Although the composite margins of European refiners have recovered from the decade lows of about $1.75 per barrel in 2013 and the first half of 2014, the region’s long-term outlook is darkened by declining local demand, relatively low asset complexity, and a lack of supply advantages. Speaking at the Oil & Money 2014 conference in London, Total’s CEO said, “We cannot sustain plants when we are losing more than €100 million a year of cash. It is not sustainable, and it’s not responsible.”35
In this buyer’s market, European refiners, however, can create lucrative opportunities by pooling assets with the midstream, building niche markets, and providing greater supply chain control to offset the margin volatility of energy commodity traders. European energy commodity traders such as Vitol and Mercuria could monetize new trading or margin safety opportunities by repurposing refining, storage, and terminal assets, as they did in 2008 and 2009 when the oil market reversed to contango.
The reversal of oil prices in 2014 has been among the swiftest in history. The fall of $50 per barrel and a bearish outlook have diminished the allure that O&G has held for investors over the past five years. They have all of a sudden changed the discussion in the sector from raising capital, to driving growth in the long term, to seeing capital as the biggest lever of adjustment in today’s low-priced, cost-focused, and highly competitive market environment.
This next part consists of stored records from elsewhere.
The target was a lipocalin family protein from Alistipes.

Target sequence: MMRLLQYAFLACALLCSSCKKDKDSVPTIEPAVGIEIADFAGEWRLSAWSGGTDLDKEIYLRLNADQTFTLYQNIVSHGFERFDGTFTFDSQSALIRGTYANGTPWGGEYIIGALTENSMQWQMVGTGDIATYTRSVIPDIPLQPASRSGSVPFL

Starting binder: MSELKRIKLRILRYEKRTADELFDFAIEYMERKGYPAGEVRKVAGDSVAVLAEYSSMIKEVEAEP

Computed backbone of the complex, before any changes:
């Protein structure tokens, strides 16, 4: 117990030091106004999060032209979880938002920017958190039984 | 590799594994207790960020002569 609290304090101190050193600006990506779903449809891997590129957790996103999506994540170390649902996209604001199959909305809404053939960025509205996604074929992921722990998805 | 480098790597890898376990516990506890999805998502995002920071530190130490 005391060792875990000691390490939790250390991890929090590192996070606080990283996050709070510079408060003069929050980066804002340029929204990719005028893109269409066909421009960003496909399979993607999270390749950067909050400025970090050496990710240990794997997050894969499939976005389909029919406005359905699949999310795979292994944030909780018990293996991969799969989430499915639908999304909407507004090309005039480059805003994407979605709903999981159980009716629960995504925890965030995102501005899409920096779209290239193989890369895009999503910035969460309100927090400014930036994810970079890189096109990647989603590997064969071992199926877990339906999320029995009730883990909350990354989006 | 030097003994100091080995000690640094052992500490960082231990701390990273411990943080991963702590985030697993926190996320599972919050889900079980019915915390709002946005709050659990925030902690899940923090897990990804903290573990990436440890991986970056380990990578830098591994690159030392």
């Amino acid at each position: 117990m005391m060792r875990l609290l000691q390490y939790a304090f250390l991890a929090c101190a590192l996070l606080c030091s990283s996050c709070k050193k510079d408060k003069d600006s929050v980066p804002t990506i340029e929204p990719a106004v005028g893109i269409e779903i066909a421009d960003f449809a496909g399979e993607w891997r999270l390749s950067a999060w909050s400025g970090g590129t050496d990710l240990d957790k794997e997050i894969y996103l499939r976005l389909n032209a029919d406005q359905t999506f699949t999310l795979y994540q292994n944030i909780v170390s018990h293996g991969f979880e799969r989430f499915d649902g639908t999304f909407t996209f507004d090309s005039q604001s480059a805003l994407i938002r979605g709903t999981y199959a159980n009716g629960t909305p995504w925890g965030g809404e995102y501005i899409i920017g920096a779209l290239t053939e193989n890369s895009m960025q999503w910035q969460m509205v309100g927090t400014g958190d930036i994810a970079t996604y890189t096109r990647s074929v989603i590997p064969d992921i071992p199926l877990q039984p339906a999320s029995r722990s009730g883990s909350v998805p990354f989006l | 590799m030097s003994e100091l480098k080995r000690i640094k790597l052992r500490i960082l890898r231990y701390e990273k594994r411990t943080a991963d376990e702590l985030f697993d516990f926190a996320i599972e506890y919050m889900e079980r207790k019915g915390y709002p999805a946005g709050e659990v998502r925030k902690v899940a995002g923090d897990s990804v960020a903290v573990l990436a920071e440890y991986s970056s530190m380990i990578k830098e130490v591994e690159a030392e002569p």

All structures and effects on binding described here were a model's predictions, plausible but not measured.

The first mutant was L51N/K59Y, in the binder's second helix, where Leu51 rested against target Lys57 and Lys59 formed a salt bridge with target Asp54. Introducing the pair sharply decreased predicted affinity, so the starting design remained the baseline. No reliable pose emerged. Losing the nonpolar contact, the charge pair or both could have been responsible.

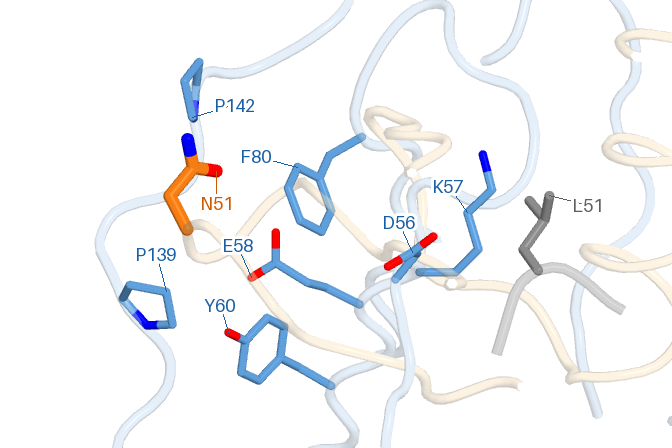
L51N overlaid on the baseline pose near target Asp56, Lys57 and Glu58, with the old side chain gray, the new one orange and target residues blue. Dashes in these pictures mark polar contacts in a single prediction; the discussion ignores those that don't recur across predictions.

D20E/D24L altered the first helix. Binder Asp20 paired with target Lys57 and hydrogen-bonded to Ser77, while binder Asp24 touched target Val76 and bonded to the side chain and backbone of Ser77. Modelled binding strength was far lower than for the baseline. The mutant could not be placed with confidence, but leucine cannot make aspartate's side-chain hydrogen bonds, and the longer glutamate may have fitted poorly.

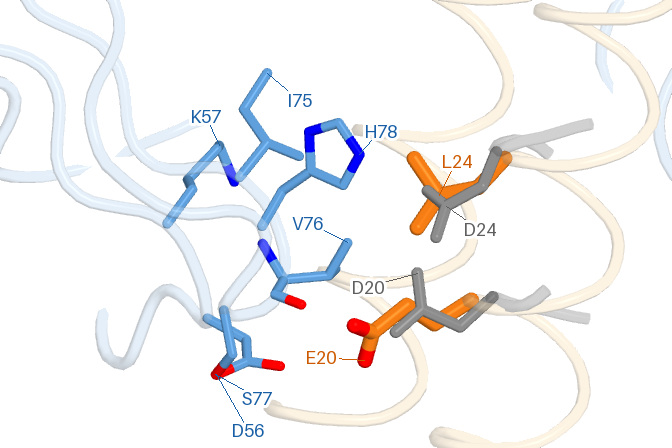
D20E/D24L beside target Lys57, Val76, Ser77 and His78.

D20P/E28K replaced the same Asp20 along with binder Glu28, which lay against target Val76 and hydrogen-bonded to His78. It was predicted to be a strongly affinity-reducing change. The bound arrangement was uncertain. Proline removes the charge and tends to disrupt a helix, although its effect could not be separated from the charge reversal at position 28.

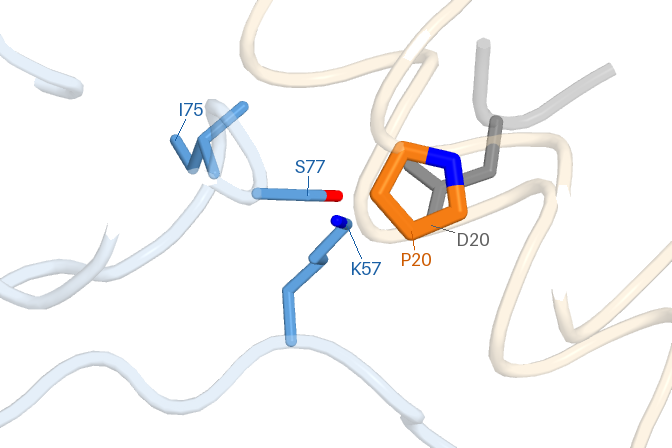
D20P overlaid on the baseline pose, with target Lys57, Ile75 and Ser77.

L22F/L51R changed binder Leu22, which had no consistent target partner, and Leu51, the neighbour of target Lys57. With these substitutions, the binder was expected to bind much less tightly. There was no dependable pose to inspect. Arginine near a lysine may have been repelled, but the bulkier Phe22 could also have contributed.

Navigating this new environment might be painful for many O&G companies, but they understand from past experience that adapting will only make them more efficient, dynamic, and innovative. The environment may question their traditional capital strategies and present several new capital choices, which will likely force many to explore and consider new forms of sourcing, deploying, and optimizing capital. Such strategies include sourcing capital through new low-cost investment vehicles; deploying capital in assets and markets that offer greater portfolio and operational flexibility; and optimizing capital by adopting leaner designs and displaying higher commercial agility in supply chain and contracts.
Because this is just the beginning of the new environment, it is important to carefully study the dynamic nature of the shale business and its repercussions on the global O&G industry. Although each company will be developing a personalized action plan and addressing a unique set of questions across their decision-making cycle, the list of questions in figure 7 can get the ball rolling in the changing O&G world.
This research studied annual net equity (equity raised minus share buybacks) and net debt (long-term debt issued minus long-term debt retired) among 39,273 publicly listed companies across the globe in nonfinancial industries. The data set includes 3,246 companies that were acquired during the period. It excludes publicly listed subsidiaries where the publicly listed parent holds more than 50 percent ownership.
The data were downloaded on November 4, 2014, from FactSet and aggregated using company fiscal years. All nonfinancial companies were classified as belonging to one of the following industries:
Figure 8 gives the count of companies by regions and industries. Of the 2,864 companies in the energy industry, 1,982 were in the O&G sector.